Milestones and Feature Priorities

Cactus Release (April)

  • Queue "kernel" module with basic functionality.
  • Basic HTTP API module.
  • Account API with a simple no-op module.

Diablo Release (July)

  • Extended HTTP API module (support for advanced metadata if not done already).
  • Real account modules backed by LDAP and/or SQL database.
  • Persistent message storage API and simple module.

Future Releases

  • More persistent message storage modules.
  • Proxy server module.
  • More API modules (AMQP, Gearman, ...).

Examples

Basic Asynchronous Queue

Worker: POST /account/queue?wait=60&hide=60&detail=all (long-polling worker, request blocks until a message is ready)
Client: PUT /account/queue (message inserted, returns unique id that was created)
Worker: Return from blocking POST request with new message and process it
Worker: DELETE /account/queue/id


Multi-cast Event Notifications

Worker1: GET /account/queue?wait=60
Worker2: GET /account/queue?wait=60
Client: Put /account/queue/id1?ttl=60
Worker1: Return from blocking GET request with message id1
Worker2: Return from blocking GET request with message id1
Worker1: GET /account/queue?wait=60&last=id1
Worker2: GET /account/queue?wait=60&last=id1


This allows multiple workers to read the same message since the message is not hidden by any worker. The server will automatically remove the message once the message TTL has expired.

Deployment Configurations

Configuration of the queue service will be flexible and this section describes three sample deployments. Each of the queue servers (green boxes) can optionally have persistence configured for them. Note that queue servers should not share the same backend storage unless the backend-storage is suitable for the HA needs of the deployment. The queue servers will not know of or coordinate with one another in any way, the clients and workers (or proxy, in the last example) are responsible for balancing the load between available queue servers and failing over to another server if one goes down.

Developer

In this deployment, a single queue server is run, and all clients and workers connect to it.

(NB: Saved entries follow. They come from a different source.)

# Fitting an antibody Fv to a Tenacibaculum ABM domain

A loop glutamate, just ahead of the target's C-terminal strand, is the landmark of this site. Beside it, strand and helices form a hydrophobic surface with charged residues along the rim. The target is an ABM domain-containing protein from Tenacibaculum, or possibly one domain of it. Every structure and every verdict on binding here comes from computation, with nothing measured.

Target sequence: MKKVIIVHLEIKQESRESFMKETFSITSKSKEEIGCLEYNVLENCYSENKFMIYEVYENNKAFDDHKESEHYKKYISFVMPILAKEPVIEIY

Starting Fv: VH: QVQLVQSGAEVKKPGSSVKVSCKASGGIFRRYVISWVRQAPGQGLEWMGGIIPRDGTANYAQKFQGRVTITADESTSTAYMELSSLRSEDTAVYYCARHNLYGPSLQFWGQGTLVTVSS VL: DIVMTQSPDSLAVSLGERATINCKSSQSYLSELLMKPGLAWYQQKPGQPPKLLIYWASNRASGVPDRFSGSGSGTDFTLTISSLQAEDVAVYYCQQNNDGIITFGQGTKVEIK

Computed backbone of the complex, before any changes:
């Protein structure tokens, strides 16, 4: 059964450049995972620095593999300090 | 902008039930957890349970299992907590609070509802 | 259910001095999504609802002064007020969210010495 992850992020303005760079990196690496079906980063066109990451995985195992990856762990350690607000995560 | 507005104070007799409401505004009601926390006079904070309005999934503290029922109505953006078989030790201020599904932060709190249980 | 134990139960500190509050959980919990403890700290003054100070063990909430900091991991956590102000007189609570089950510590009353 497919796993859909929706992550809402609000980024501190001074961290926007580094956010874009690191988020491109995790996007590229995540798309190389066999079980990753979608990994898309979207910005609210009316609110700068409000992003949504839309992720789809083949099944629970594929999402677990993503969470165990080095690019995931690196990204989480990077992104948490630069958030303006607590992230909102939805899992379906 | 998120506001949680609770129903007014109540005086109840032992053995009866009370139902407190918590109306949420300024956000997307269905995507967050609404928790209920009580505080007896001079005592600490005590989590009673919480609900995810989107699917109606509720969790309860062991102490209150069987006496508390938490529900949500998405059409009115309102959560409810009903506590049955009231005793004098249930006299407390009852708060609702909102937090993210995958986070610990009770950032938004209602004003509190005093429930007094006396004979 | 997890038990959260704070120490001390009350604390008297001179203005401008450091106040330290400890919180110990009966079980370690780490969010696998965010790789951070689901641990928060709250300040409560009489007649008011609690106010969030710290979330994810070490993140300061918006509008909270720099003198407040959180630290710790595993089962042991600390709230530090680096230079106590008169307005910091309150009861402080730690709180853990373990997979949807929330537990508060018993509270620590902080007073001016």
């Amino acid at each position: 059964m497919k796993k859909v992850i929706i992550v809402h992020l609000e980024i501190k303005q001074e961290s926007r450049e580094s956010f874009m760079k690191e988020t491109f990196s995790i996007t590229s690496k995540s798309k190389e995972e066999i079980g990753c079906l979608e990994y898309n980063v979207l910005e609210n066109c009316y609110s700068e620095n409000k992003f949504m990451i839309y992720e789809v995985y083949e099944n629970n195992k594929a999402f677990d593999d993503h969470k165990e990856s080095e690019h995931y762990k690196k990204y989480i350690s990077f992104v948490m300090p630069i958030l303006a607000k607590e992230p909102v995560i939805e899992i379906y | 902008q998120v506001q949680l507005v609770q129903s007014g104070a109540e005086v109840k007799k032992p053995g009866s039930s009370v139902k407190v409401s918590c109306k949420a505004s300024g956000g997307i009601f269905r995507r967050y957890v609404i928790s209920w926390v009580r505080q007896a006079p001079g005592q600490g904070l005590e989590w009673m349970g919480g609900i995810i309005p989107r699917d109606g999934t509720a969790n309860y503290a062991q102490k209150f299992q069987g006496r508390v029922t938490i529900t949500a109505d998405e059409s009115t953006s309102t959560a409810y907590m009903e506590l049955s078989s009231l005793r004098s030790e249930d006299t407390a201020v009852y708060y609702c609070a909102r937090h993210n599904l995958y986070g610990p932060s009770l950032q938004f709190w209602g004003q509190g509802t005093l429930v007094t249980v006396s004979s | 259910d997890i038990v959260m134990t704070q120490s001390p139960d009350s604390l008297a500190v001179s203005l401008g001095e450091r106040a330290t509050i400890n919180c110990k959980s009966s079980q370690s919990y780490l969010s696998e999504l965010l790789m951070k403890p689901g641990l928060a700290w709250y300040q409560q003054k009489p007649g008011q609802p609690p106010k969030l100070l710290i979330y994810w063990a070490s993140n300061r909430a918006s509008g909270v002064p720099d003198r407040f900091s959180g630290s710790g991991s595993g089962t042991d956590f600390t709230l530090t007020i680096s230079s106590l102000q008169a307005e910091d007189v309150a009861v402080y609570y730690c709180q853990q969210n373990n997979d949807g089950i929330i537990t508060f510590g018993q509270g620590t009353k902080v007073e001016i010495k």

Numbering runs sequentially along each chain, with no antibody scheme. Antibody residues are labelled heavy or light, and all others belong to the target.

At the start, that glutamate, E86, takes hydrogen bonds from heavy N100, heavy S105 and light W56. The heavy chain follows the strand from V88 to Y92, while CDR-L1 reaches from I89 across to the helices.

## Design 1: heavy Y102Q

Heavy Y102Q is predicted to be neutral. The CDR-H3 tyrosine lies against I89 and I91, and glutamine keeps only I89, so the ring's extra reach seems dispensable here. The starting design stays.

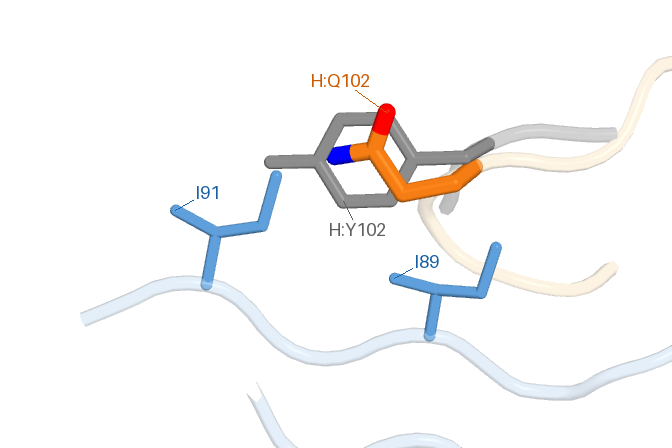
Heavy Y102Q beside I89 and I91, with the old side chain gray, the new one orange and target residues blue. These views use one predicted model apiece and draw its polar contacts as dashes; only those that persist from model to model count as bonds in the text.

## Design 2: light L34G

File:QueueService$queue service dev.png

Simple HA

In this deployment, multiple queue servers are run and all clients and workers are given the list of IP addresses for the available queue workers. Clients should either connect to the first available server, or if it wants to distribute load amongst all three, should use some algorithm depending on message. If all messages are unique, a simple round-robin distribution may be sufficient. For messages with client-side IDs that could possibly have duplicates, the client should use a hashing algorithm on the ID to ensure the same ID hits the same server. This allows the queue services to coalesce all messages with the same ID. Should a queue server go down, the clients can simply re-balance to the new server set. Workers should poll or remain connected to all queue servers to ensure it can pull a message no mater where it is inserted.

File:QueueService$queue service ha.png

Public Cloud Service

In this deployment, proxy servers are placed in front of each cluster of queue servers. The proxy servers manage spreading the load across the queue cluster. For a given account ID, all proxy servers in a zone should hash to the same subset of queue workers (with a default max of three), and use that set to spread load across. This is similar to how Swift spreads objects based on the ring. Once the account ID determines the set of queue servers to use, the queue name and message ID will determine which queue server in the set to use. This algorithm in the proxy should be modular, so you can easily alter how many queue servers to use for an account, and how to distribute to them.